• _EXERCISE PROMPT_: Return the entries below verbatim. Pictures stay out.

(Stored items from a collection)
+ + + + +

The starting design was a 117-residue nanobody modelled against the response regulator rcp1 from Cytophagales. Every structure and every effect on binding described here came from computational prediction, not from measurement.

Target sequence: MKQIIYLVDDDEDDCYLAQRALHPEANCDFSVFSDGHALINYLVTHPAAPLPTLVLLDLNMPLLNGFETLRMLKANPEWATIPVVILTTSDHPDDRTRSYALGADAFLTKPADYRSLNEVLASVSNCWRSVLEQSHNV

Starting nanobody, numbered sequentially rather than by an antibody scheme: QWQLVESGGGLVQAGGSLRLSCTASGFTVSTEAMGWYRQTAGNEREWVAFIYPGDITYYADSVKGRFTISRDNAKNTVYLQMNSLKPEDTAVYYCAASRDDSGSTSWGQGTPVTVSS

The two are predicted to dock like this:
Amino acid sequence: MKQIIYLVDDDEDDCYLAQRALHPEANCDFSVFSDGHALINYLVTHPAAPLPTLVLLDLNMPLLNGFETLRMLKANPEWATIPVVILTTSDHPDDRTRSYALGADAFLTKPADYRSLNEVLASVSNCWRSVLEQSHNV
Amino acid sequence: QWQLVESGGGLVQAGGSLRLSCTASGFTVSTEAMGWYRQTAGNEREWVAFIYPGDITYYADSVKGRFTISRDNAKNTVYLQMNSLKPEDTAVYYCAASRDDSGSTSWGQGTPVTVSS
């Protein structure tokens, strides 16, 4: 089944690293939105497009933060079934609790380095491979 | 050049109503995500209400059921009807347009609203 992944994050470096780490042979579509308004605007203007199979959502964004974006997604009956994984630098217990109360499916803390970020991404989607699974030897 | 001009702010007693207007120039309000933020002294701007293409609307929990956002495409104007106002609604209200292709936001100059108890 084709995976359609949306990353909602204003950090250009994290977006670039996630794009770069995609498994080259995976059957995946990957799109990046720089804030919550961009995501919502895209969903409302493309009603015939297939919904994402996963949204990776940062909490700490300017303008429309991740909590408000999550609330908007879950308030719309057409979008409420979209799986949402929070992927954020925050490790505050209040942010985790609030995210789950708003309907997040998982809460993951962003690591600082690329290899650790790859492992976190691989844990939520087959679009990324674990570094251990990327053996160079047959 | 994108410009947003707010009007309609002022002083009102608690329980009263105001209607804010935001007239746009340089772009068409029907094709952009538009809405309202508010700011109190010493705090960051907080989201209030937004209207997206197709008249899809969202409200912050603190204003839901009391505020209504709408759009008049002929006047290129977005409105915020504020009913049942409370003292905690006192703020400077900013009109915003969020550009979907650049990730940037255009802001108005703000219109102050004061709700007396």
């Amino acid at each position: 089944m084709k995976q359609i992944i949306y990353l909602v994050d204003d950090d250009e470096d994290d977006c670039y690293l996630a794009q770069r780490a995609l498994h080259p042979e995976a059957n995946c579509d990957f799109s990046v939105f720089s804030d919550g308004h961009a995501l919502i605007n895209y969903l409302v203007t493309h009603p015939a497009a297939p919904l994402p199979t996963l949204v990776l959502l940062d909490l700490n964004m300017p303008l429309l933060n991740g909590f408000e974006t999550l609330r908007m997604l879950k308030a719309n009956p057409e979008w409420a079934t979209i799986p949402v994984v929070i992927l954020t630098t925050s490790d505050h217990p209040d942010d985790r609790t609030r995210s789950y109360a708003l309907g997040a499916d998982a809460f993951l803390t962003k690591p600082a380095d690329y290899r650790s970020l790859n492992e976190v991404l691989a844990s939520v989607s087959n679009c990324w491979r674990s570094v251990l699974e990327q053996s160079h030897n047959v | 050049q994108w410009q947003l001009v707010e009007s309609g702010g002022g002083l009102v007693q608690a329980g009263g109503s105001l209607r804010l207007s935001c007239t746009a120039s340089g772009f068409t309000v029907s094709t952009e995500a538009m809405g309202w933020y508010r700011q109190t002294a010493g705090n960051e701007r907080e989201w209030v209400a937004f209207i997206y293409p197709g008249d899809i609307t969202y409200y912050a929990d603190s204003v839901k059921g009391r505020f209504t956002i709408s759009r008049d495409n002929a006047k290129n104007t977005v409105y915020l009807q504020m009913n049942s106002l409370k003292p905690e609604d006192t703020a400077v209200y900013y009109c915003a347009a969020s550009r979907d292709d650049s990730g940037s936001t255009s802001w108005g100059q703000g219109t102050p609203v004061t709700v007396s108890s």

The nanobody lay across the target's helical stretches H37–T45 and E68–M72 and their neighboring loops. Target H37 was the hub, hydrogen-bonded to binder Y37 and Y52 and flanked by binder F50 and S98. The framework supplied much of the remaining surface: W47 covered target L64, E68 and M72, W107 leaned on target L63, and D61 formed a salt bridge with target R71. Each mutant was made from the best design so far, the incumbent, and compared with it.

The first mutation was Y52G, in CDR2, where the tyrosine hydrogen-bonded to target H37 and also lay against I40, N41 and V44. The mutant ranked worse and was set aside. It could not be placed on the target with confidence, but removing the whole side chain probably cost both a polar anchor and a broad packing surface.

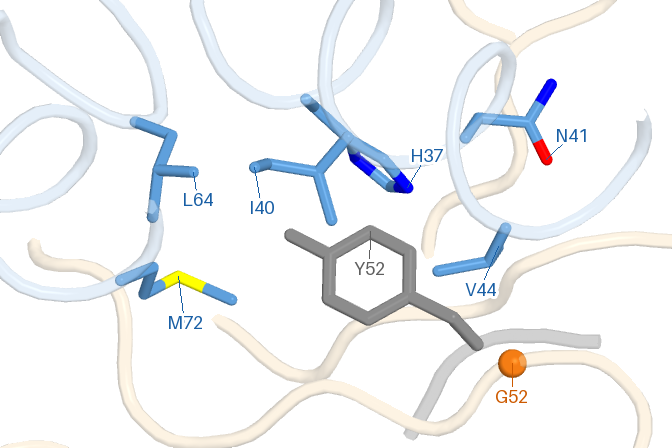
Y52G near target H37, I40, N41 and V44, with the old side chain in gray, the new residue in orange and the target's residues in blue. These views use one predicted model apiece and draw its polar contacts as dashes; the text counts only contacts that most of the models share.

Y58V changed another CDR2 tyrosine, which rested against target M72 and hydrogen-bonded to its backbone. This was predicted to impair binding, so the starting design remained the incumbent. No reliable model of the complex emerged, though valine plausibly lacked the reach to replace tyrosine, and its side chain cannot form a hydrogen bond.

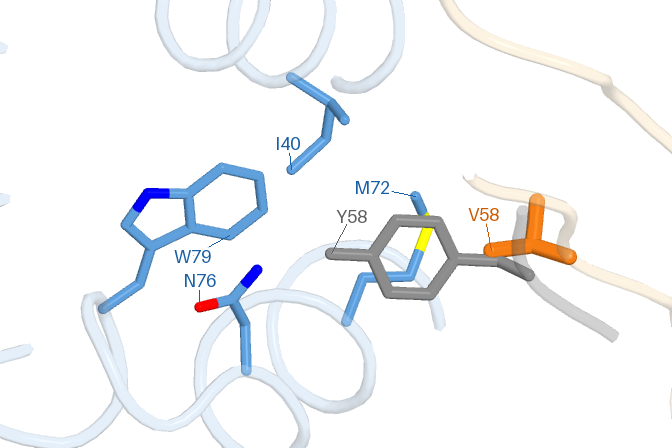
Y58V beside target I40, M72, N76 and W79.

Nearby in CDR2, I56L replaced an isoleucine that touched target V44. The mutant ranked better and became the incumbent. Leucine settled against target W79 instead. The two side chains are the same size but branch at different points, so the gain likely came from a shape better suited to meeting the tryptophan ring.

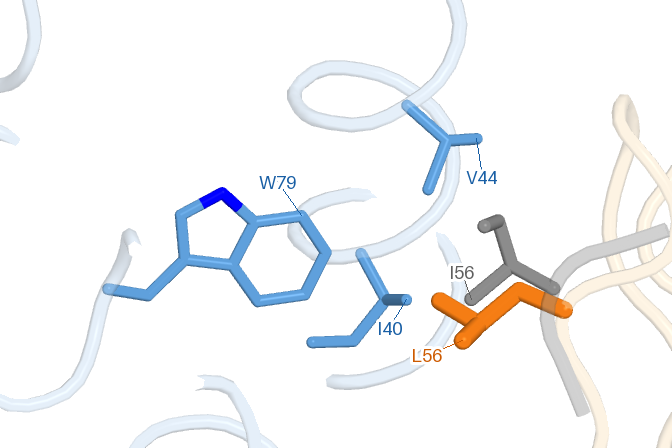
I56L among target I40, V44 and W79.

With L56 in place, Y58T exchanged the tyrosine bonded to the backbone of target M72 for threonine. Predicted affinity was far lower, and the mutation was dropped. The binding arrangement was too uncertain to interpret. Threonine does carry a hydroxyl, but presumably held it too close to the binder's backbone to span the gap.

+ + + + +

• _REPLY_:
The starting design was a 117-residue nanobody modelled against the response regulator rcp1 from Cytophagales. Every structure and every effect on binding described here came from computational prediction, not from measurement.

Target sequence: MKQIIYLVDDDEDDCYLAQRALHPEANCDFSVFSDGHALINYLVTHPAAPLPTLVLLDLNMPLLNGFETLRMLKANPEWATIPVVILTTSDHPDDRTRSYALGADAFLTKPADYRSLNEVLASVSNCWRSVLEQSHNV

Starting nanobody, numbered sequentially rather than by an antibody scheme: QWQLVESGGGLVQAGGSLRLSCTASGFTVSTEAMGWYRQTAGNEREWVAFIYPGDITYYADSVKGRFTISRDNAKNTVYLQMNSLKPEDTAVYYCAASRDDSGSTSWGQGTPVTVSS

The two are predicted to dock like this:
Amino acid sequence: MKQIIYLVDDDEDDCYLAQRALHPEANCDFSVFSDGHALINYLVTHPAAPLPTLVLLDLNMPLLNGFETLRMLKANPEWATIPVVILTTSDHPDDRTRSYALGADAFLTKPADYRSLNEVLASVSNCWRSVLEQSHNV
Amino acid sequence: QWQLVESGGGLVQAGGSLRLSCTASGFTVSTEAMGWYRQTAGNEREWVAFIYPGDITYYADSVKGRFTISRDNAKNTVYLQMNSLKPEDTAVYYCAASRDDSGSTSWGQGTPVTVSS
């Protein structure tokens, strides 16, 4: 089944690293939105497009933060079934609790380095491979 | 050049109503995500209400059921009807347009609203 992944994050470096780490042979579509308004605007203007199979959502964004974006997604009956994984630098217990109360499916803390970020991404989607699974030897 | 001009702010007693207007120039309000933020002294701007293409609307929990956002495409104007106002609604209200292709936001100059108890 084709995976359609949306990353909602204003950090250009994290977006670039996630794009770069995609498994080259995976059957995946990957799109990046720089804030919550961009995501919502895209969903409302493309009603015939297939919904994402996963949204990776940062909490700490300017303008429309991740909590408000999550609330908007879950308030719309057409979008409420979209799986949402929070992927954020925050490790505050209040942010985790609030995210789950708003309907997040998982809460993951962003690591600082690329290899650790790859492992976190691989844990939520087959679009990324674990570094251990990327053996160079047959 | 994108410009947003707010009007309609002022002083009102608690329980009263105001209607804010935001007239746009340089772009068409029907094709952009538009809405309202508010700011109190010493705090960051907080989201209030937004209207997206197709008249899809969202409200912050603190204003839901009391505020209504709408759009008049002929006047290129977005409105915020504020009913049942409370003292905690006192703020400077900013009109915003969020550009979907650049990730940037255009802001108005703000219109102050004061709700007396």
């Amino acid at each position: 089944m084709k995976q359609i992944i949306y990353l909602v994050d204003d950090d250009e470096d994290d977006c670039y690293l996630a794009q770069r780490a995609l498994h080259p042979e995976a059957n995946c579509d990957f799109s990046v939105f720089s804030d919550g308004h961009a995501l919502i605007n895209y969903l409302v203007t493309h009603p015939a497009a297939p919904l994402p199979t996963l949204v990776l959502l940062d909490l700490n964004m300017p303008l429309l933060n991740g909590f408000e974006t999550l609330r908007m997604l879950k308030a719309n009956p057409e979008w409420a079934t979209i799986p949402v994984v929070i992927l954020t630098t925050s490790d505050h217990p209040d942010d985790r609790t609030r995210s789950y109360a708003l309907g997040a499916d998982a809460f993951l803390t962003k690591p600082a380095d690329y290899r650790s970020l790859n492992e976190v991404l691989a844990s939520v989607s087959n679009c990324w491979r674990s570094v251990l699974e990327q053996s160079h030897n047959v | 050049q994108w410009q947003l001009v707010e009007s309609g702010g002022g002083l009102v007693q608690a329980g009263g109503s105001l209607r804010l207007s935001c007239t746009a120039s340089g772009f068409t309000v029907s094709t952009e995500a538009m809405g309202w933020y508010r700011q109190t002294a010493g705090n960051e701007r907080e989201w209030v209400a937004f209207i997206y293409p197709g008249d899809i609307t969202y409200y912050a929990d603190s204003v839901k059921g009391r505020f209504t956002i709408s759009r008049d495409n002929a006047k290129n104007t977005v409105y915020l009807q504020m009913n049942s106002l409370k003292p905690e609604d006192t703020a400077v209200y900013y009109c915003a347009a969020s550009r979907d292709d650049s990730g940037s936001t255009s802001w108005g100059q703000g219109t102050p609203v004061t709700v007396s108890s």

The nanobody lay across the target's helical stretches H37–T45 and E68–M72 and their neighboring loops. Target H37 was the hub, hydrogen-bonded to binder Y37 and Y52 and flanked by binder F50 and S98. The framework supplied much of the remaining surface: W47 covered target L64, E68 and M72, W107 leaned on target L63, and D61 formed a salt bridge with target R71. Each mutant was made from the best design so far, the incumbent, and compared with it.

The first mutation was Y52G, in CDR2, where the tyrosine hydrogen-bonded to target H37 and also lay against I40, N41 and V44. The mutant ranked worse and was set aside. It could not be placed on the target with confidence, but removing the whole side chain probably cost both a polar anchor and a broad packing surface.

Y52G near target H37, I40, N41 and V44, with the old side chain in gray, the new residue in orange and the target's residues in blue. These views use one predicted model apiece and draw its polar contacts as dashes; the text counts only contacts that most of the models share.

Y58V changed another CDR2 tyrosine, which rested against target M72 and hydrogen-bonded to its backbone. This was predicted to impair binding, so the starting design remained the incumbent. No reliable model of the complex emerged, though valine plausibly lacked the reach to replace tyrosine, and its side chain cannot form a hydrogen bond.

Y58V beside target I40, M72, N76 and W79.

Nearby in CDR2, I56L replaced an isoleucine that touched target V44. The mutant ranked better and became the incumbent. Leucine settled against target W79 instead. The two side chains are the same size but branch at different points, so the gain likely came from a shape better suited to meeting the tryptophan ring.

I56L among target I40, V44 and W79.

With L56 in place, Y58T exchanged the tyrosine bonded to the backbone of target M72 for threonine. Predicted affinity was far lower, and the mutation was dropped. The binding arrangement was too uncertain to interpret. Threonine does carry a hydroxyl, but presumably held it too close to the binder's backbone to span the gap.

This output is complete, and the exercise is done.